As in other parts of Spain, the main goal of the Forestry Service was to boost timber production by imposing reforestations and planned forest management (GEHR 1994; Balboa 1999). Based on State laws and the Civil Guard and repressive methods, forest engineers argued that consuetudinary law no longer protected villagers’ collective rights and hereafter, to obtain any woodland product, whether pastures, woods, farmland, crops, or firewood, villagers should be authorized by the Forestry Administration. But, despite possible good intentions, they were taking away the competencies the peasants had to manage their woodlands while the Forestry Service did not have the means to carry out effective surveillance; barely fourteen forest employees had to monitor more than 1200 ‘registered’ woodlands, which covered an area of around 500,000 hectares.
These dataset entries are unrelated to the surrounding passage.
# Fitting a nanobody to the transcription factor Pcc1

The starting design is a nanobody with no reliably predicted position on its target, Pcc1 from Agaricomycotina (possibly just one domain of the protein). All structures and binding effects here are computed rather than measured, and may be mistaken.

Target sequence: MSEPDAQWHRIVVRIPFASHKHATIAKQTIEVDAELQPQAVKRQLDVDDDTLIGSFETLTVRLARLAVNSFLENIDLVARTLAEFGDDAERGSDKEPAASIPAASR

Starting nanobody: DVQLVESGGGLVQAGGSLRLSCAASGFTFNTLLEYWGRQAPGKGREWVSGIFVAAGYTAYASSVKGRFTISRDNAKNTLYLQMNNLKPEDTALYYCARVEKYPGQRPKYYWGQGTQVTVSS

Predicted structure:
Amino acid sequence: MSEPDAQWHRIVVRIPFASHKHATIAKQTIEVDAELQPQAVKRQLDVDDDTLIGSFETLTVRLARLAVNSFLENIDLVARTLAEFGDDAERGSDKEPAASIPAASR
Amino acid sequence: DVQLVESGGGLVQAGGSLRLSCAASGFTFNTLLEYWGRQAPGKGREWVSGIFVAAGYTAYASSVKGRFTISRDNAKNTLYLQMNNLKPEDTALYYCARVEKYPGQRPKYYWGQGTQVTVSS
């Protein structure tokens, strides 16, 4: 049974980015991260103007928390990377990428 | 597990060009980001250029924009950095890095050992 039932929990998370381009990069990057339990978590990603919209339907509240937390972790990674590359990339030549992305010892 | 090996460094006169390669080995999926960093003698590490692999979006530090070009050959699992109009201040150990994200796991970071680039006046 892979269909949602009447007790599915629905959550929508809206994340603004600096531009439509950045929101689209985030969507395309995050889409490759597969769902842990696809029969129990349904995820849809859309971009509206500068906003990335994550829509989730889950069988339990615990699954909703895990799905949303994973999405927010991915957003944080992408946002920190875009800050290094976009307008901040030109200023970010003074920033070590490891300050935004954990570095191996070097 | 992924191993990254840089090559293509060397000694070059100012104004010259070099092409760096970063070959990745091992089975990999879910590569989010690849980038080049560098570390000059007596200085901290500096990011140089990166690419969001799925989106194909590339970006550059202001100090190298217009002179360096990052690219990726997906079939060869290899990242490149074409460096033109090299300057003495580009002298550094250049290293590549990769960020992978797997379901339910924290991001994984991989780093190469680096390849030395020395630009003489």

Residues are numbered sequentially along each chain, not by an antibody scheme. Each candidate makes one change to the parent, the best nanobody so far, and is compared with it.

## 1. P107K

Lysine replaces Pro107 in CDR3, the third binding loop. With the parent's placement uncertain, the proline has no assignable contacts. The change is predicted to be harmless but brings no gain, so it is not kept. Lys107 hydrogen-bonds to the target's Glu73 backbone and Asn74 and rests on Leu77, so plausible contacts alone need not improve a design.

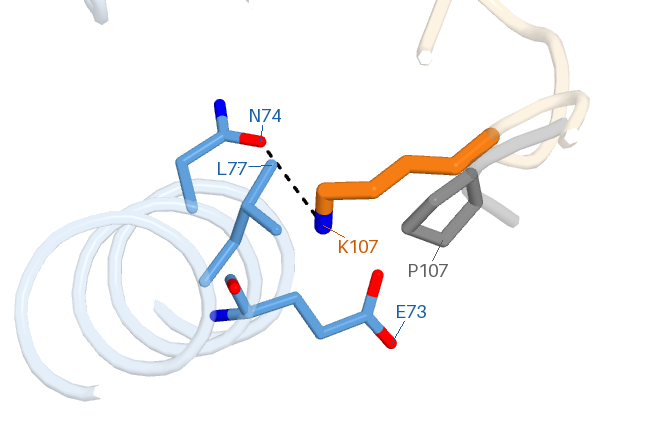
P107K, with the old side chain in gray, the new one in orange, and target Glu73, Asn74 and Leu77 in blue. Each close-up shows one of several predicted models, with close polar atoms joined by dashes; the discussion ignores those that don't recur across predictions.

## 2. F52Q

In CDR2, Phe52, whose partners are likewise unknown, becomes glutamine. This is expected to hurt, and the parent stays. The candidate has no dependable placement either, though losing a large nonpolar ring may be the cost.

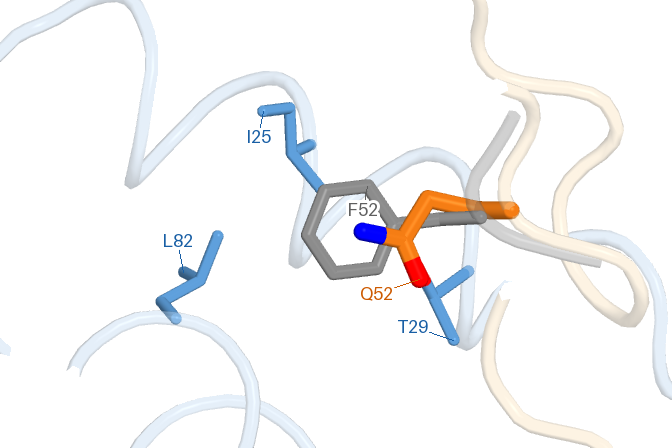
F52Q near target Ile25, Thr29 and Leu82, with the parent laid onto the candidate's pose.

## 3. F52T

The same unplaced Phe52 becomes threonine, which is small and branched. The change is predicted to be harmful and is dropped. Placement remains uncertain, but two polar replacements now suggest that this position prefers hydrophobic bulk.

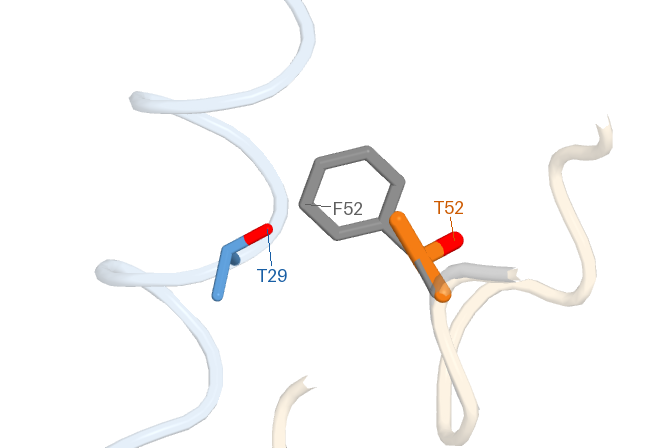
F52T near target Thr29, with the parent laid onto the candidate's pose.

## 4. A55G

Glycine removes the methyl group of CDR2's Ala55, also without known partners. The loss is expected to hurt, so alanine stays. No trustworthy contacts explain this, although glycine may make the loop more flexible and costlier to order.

If we compare this with other countries (Table 1), it can be seen that a forestkeeper in León had to “watch” almost 50,000 hectares of woodland.
The main consequence of this lack of control was that, as stated by the Forestry Facultative Council in a report on the forestry plan of 1894, anarchy reigned in the execution of forestry plans in the province of León25. As they pointed out, acknowledging the sincerity of the Forest Engineer in charge, at the end of the 19th century, timber auctions and forest management were running out of control of the Forestry District of León which had abandoned the common woodlands to the hands of users and the highest bidders.
Although the León Forestry District drew up forestry exploitation plans (PAF) annually, these were merely a formality required by the headquarters in Madrid26. The control over the woodlands by the state was purely in name, and pastures, and not timber as the forestry service had intended, continued to be the main production of the woodland as reflected in the forestry exploitation plans (PAF). In Figure 4 it can be seen how between 70–85% of the value assigned to public woodlands were pastures, whereas exploitation of firewood and timber was far smaller. Traditional practices such as pruning or ‘ramoneo’, the cutting of tree branches (‘fuyacos’) to feed livestock during the winter, should also be noted. Although the Forest Engineers considered that this practice was harmful for trees and around 1870 they tried to prohibit it, they eventually had to accept it and include it in the annual forestry plans.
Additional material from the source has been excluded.